Auf die Schnelle: BaFin will CFD-Handel beschränken - comdirect kauft onvista

+++ BaFin: Die Finanzaufsichtsbehörde plant eine Verbesserung des Anlegerschutzes. Sie beabsichtigt, Vermarktung, Vertrieb und Verkauf von finanziellen Differenzgeschäften (CFDs) zu beschränken, die als besonders risikoreich gelten. Kontrakte mit Nachschusspflicht dürften Privatanlegern dann nicht mehr angeboten werden. Das Verlustrisiko bei CFDs mit Nachschusspflicht sei für den Anleger unkalkulierbar, sagt Exekutivdirektorin Elisabeth Roegele. „Aus Verbraucherschutzgründen können wir das nicht akzeptieren.“ Mit CFDs können Anleger auf die Kursentwicklung von Basiswerten wie Aktien oder Indizes spekulieren. Verglichen mit Direktinvestments ist der Kapitaleinsatz gering, da nur die Kursänderungen abgebildet werden. Ist die Abweichung negativ, muss der Anleger Geld nachschießen. Die auszugleichende Differenz könne ein Vielfaches des eingesetzten Kapitals betragen.
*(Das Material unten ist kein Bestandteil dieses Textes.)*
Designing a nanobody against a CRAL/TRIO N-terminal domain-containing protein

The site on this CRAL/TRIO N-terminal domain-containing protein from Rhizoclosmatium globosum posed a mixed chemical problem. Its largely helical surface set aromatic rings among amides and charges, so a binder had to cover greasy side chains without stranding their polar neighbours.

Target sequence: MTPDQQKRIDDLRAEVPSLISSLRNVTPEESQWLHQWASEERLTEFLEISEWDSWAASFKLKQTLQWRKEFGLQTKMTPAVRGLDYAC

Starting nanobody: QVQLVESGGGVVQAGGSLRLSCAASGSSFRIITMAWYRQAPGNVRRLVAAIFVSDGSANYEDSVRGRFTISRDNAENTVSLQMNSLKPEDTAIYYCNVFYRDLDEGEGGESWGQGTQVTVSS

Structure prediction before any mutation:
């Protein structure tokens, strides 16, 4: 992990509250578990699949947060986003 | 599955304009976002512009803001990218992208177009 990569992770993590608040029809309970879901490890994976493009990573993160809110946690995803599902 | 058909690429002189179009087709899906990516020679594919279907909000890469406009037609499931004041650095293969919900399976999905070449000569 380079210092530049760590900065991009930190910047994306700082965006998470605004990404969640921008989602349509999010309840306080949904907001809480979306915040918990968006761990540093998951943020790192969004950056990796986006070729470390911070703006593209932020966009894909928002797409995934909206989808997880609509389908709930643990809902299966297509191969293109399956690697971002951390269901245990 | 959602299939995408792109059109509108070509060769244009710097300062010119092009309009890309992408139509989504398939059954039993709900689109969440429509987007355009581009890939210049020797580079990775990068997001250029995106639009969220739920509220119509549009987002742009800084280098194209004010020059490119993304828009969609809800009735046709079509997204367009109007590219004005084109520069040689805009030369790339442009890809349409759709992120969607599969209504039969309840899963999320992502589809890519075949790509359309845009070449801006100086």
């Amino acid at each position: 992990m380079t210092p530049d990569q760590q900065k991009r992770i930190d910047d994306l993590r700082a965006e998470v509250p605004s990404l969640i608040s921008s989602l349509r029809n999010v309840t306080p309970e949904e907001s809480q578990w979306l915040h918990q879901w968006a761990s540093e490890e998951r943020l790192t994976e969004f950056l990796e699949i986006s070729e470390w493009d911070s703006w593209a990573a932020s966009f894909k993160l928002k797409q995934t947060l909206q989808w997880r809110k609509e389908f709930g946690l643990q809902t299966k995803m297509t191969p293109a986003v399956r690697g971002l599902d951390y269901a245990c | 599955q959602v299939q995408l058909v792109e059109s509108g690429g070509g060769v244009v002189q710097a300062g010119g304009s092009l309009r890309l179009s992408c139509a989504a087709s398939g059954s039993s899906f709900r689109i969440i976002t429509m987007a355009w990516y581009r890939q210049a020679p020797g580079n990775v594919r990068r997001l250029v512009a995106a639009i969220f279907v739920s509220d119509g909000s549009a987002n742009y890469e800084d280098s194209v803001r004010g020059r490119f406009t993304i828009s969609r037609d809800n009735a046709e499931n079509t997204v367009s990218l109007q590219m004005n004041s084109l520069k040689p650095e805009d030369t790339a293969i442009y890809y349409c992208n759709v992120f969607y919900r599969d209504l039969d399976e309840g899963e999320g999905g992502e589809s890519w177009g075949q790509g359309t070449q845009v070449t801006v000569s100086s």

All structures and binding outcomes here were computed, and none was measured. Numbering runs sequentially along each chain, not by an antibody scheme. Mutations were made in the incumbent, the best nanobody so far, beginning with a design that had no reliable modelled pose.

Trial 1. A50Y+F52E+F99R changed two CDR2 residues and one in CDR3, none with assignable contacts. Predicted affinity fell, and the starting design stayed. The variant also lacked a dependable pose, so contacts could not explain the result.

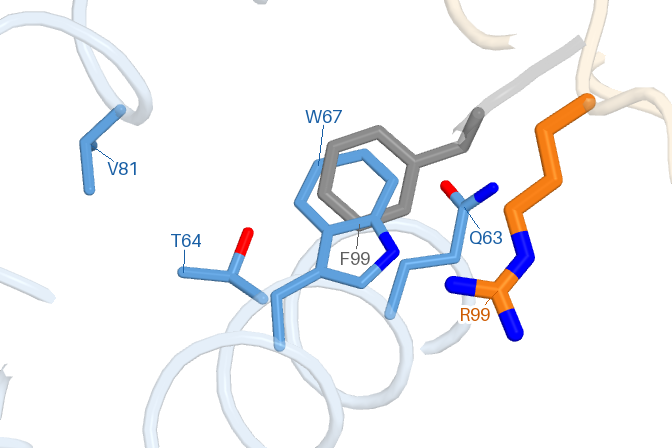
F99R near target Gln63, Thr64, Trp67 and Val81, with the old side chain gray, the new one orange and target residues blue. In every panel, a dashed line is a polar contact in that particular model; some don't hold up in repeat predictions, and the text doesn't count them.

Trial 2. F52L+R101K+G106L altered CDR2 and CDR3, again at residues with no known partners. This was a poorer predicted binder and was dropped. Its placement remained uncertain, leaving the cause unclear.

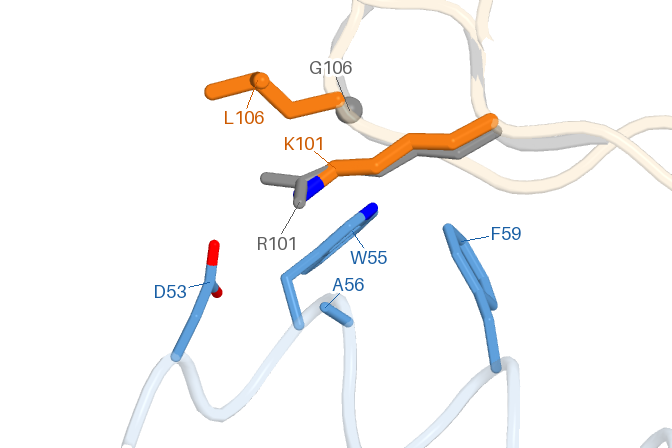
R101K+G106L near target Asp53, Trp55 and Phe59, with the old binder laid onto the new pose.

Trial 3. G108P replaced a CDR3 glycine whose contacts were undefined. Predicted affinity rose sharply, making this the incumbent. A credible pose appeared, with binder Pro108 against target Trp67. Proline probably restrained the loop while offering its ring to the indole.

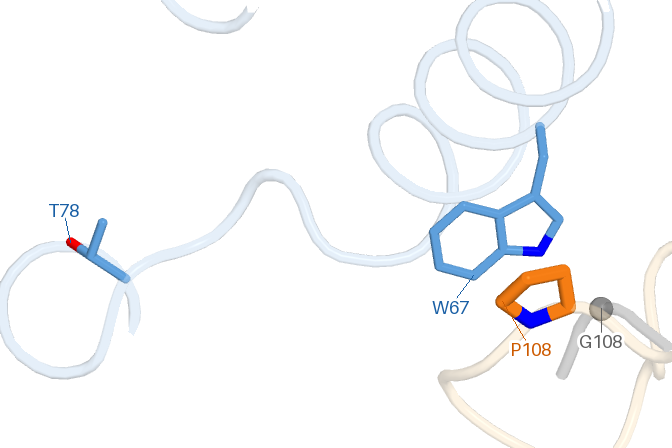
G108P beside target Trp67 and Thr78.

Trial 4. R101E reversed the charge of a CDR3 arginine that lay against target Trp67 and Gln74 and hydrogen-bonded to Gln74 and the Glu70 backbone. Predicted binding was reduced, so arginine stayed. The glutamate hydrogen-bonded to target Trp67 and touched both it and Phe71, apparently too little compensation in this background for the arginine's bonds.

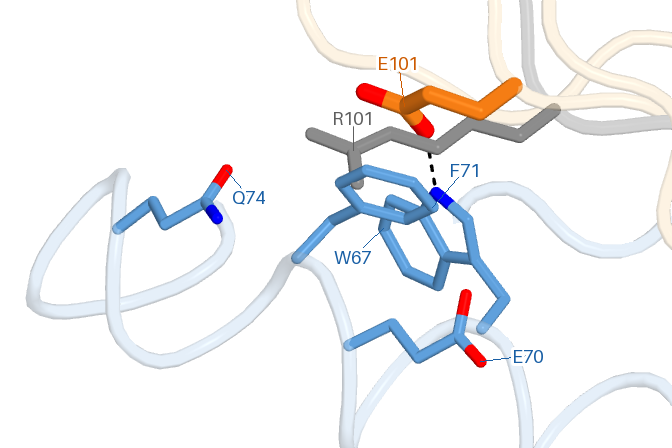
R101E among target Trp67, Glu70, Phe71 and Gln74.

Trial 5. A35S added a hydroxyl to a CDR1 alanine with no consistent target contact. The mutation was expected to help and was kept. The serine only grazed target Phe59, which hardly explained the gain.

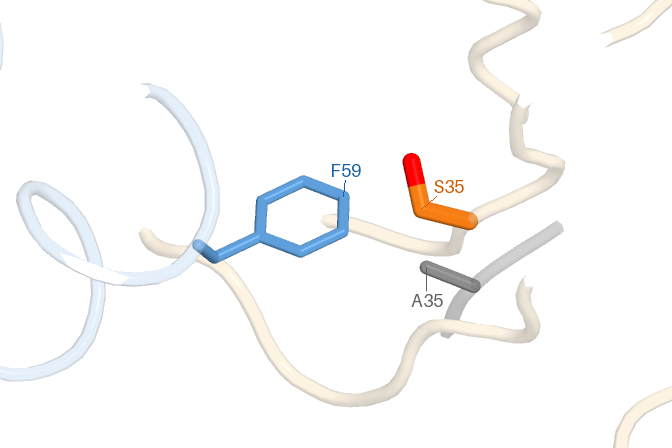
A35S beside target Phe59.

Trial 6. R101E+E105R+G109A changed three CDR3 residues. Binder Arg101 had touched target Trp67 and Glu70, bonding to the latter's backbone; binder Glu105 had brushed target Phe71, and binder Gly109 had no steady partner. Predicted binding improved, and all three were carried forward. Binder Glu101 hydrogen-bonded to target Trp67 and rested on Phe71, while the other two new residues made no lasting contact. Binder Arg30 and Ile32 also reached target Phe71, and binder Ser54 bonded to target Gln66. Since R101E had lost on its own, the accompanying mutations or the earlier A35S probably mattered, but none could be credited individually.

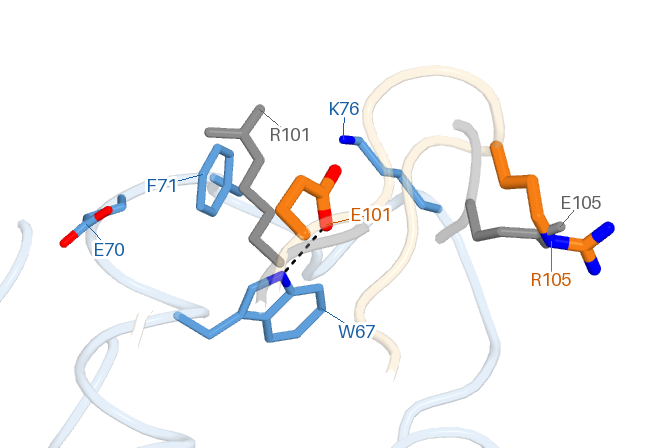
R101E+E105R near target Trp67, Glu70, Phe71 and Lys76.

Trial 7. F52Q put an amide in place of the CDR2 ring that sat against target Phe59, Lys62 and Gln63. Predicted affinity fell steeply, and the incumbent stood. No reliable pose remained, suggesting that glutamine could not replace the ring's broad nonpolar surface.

In den Fokus der Öffentlichkeit rückten die CFDs im Januar 2015, als die Schweizer Notenbank den Mindestkurs von 1,20 Franken pro Euro aufhob und Anleger massenweise Geld verloren, weil sie auf Währungsschwankungen spekuliert hatten. Dabei verloren sie nicht nur ihren Einsatz, sondern mussten auch noch Geld nachschießen.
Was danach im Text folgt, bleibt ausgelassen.